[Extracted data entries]
↓

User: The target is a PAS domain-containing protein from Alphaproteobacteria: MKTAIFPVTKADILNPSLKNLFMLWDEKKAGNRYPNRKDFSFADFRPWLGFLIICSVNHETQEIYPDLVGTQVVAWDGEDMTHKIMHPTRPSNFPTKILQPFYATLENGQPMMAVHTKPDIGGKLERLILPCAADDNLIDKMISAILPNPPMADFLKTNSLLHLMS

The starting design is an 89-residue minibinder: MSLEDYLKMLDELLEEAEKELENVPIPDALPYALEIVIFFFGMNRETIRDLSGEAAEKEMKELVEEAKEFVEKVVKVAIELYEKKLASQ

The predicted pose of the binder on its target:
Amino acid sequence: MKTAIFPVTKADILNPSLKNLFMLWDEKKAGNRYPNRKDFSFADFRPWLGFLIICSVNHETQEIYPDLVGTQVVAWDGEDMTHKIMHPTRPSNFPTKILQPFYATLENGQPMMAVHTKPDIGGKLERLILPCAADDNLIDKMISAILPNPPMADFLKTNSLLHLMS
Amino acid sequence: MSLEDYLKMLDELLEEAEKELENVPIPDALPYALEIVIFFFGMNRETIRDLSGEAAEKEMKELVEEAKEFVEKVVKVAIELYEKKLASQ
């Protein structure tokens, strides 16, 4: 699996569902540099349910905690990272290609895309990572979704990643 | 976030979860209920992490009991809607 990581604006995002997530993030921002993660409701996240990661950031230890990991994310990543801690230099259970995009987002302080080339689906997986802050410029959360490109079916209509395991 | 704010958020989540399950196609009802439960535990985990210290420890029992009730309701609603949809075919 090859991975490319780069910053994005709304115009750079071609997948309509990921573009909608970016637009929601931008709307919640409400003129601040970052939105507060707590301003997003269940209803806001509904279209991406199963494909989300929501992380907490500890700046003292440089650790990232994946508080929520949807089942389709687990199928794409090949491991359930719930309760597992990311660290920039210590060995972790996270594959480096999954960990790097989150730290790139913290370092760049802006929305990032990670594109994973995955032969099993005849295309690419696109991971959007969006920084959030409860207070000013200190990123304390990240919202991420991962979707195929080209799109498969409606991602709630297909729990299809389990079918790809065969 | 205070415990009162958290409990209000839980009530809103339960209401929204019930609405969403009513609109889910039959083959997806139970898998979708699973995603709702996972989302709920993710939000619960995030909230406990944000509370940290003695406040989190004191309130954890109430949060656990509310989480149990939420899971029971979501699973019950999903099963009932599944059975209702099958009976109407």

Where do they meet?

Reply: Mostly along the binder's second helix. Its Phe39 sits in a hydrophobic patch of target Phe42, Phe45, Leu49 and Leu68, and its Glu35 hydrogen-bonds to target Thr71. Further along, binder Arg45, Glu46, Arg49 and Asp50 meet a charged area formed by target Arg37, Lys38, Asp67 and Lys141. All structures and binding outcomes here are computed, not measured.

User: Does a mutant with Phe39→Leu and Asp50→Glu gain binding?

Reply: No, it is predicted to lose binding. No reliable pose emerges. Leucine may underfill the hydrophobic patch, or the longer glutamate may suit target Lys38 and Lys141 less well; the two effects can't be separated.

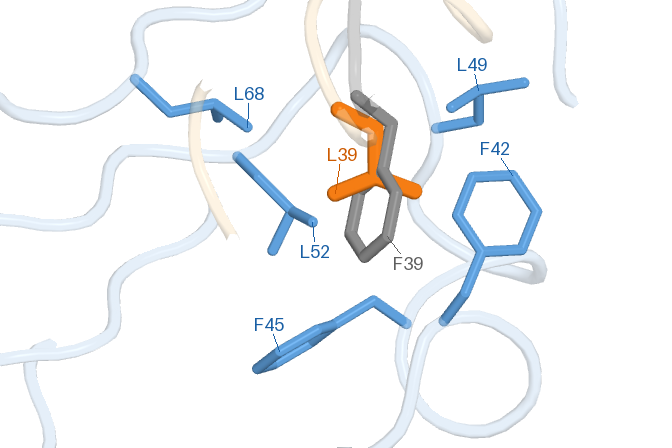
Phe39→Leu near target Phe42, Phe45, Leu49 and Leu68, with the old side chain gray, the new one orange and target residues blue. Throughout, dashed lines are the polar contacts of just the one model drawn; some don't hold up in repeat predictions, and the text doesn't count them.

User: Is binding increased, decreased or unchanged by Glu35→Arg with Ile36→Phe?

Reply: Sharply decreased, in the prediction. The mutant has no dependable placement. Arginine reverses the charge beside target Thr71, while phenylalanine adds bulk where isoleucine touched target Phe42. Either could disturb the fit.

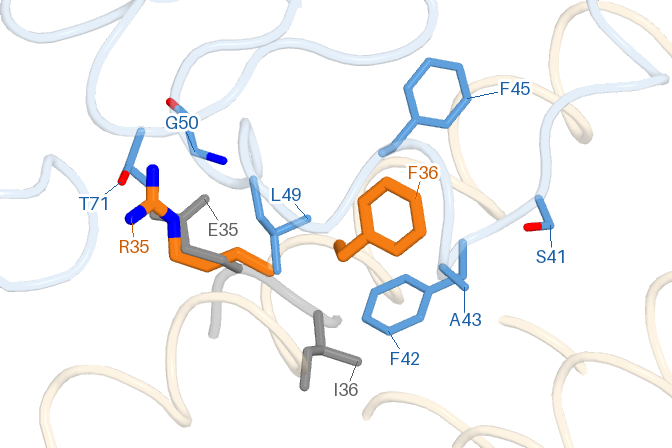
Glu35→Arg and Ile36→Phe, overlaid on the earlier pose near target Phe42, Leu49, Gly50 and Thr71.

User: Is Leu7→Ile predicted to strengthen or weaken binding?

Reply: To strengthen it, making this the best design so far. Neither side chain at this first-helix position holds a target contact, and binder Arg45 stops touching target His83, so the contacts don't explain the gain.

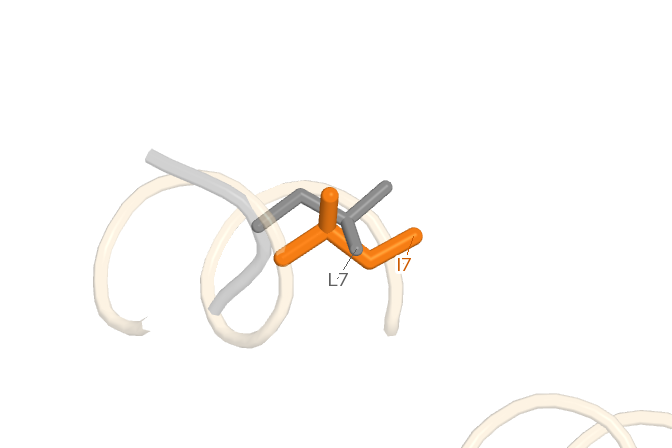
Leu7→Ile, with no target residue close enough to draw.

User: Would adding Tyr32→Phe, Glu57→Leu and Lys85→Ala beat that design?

↑

Task requirements >>
Nothing but the records above, retyped exactly and stripped of images, should appear in the answer.

Result for this task >>
User: The target is a PAS domain-containing protein from Alphaproteobacteria: MKTAIFPVTKADILNPSLKNLFMLWDEKKAGNRYPNRKDFSFADFRPWLGFLIICSVNHETQEIYPDLVGTQVVAWDGEDMTHKIMHPTRPSNFPTKILQPFYATLENGQPMMAVHTKPDIGGKLERLILPCAADDNLIDKMISAILPNPPMADFLKTNSLLHLMS

The starting design is an 89-residue minibinder: MSLEDYLKMLDELLEEAEKELENVPIPDALPYALEIVIFFFGMNRETIRDLSGEAAEKEMKELVEEAKEFVEKVVKVAIELYEKKLASQ

The predicted pose of the binder on its target:
Amino acid sequence: MKTAIFPVTKADILNPSLKNLFMLWDEKKAGNRYPNRKDFSFADFRPWLGFLIICSVNHETQEIYPDLVGTQVVAWDGEDMTHKIMHPTRPSNFPTKILQPFYATLENGQPMMAVHTKPDIGGKLERLILPCAADDNLIDKMISAILPNPPMADFLKTNSLLHLMS
Amino acid sequence: MSLEDYLKMLDELLEEAEKELENVPIPDALPYALEIVIFFFGMNRETIRDLSGEAAEKEMKELVEEAKEFVEKVVKVAIELYEKKLASQ
């Protein structure tokens, strides 16, 4: 699996569902540099349910905690990272290609895309990572979704990643 | 976030979860209920992490009991809607 990581604006995002997530993030921002993660409701996240990661950031230890990991994310990543801690230099259970995009987002302080080339689906997986802050410029959360490109079916209509395991 | 704010958020989540399950196609009802439960535990985990210290420890029992009730309701609603949809075919 090859991975490319780069910053994005709304115009750079071609997948309509990921573009909608970016637009929601931008709307919640409400003129601040970052939105507060707590301003997003269940209803806001509904279209991406199963494909989300929501992380907490500890700046003292440089650790990232994946508080929520949807089942389709687990199928794409090949491991359930719930309760597992990311660290920039210590060995972790996270594959480096999954960990790097989150730290790139913290370092760049802006929305990032990670594109994973995955032969099993005849295309690419696109991971959007969006920084959030409860207070000013200190990123304390990240919202991420991962979707195929080209799109498969409606991602709630297909729990299809389990079918790809065969 | 205070415990009162958290409990209000839980009530809103339960209401929204019930609405969403009513609109889910039959083959997806139970898998979708699973995603709702996972989302709920993710939000619960995030909230406990944000509370940290003695406040989190004191309130954890109430949060656990509310989480149990939420899971029971979501699973019950999903099963009932599944059975209702099958009976109407």

Where do they meet?

Reply: Mostly along the binder's second helix. Its Phe39 sits in a hydrophobic patch of target Phe42, Phe45, Leu49 and Leu68, and its Glu35 hydrogen-bonds to target Thr71. Further along, binder Arg45, Glu46, Arg49 and Asp50 meet a charged area formed by target Arg37, Lys38, Asp67 and Lys141. All structures and binding outcomes here are computed, not measured.

User: Does a mutant with Phe39→Leu and Asp50→Glu gain binding?

Reply: No, it is predicted to lose binding. No reliable pose emerges. Leucine may underfill the hydrophobic patch, or the longer glutamate may suit target Lys38 and Lys141 less well; the two effects can't be separated.

Phe39→Leu near target Phe42, Phe45, Leu49 and Leu68, with the old side chain gray, the new one orange and target residues blue. Throughout, dashed lines are the polar contacts of just the one model drawn; some don't hold up in repeat predictions, and the text doesn't count them.

User: Is binding increased, decreased or unchanged by Glu35→Arg with Ile36→Phe?

Reply: Sharply decreased, in the prediction. The mutant has no dependable placement. Arginine reverses the charge beside target Thr71, while phenylalanine adds bulk where isoleucine touched target Phe42. Either could disturb the fit.

Glu35→Arg and Ile36→Phe, overlaid on the earlier pose near target Phe42, Leu49, Gly50 and Thr71.

User: Is Leu7→Ile predicted to strengthen or weaken binding?

Reply: To strengthen it, making this the best design so far. Neither side chain at this first-helix position holds a target contact, and binder Arg45 stops touching target His83, so the contacts don't explain the gain.

Leu7→Ile, with no target residue close enough to draw.

User: Would adding Tyr32→Phe, Glu57→Leu and Lys85→Ala beat that design?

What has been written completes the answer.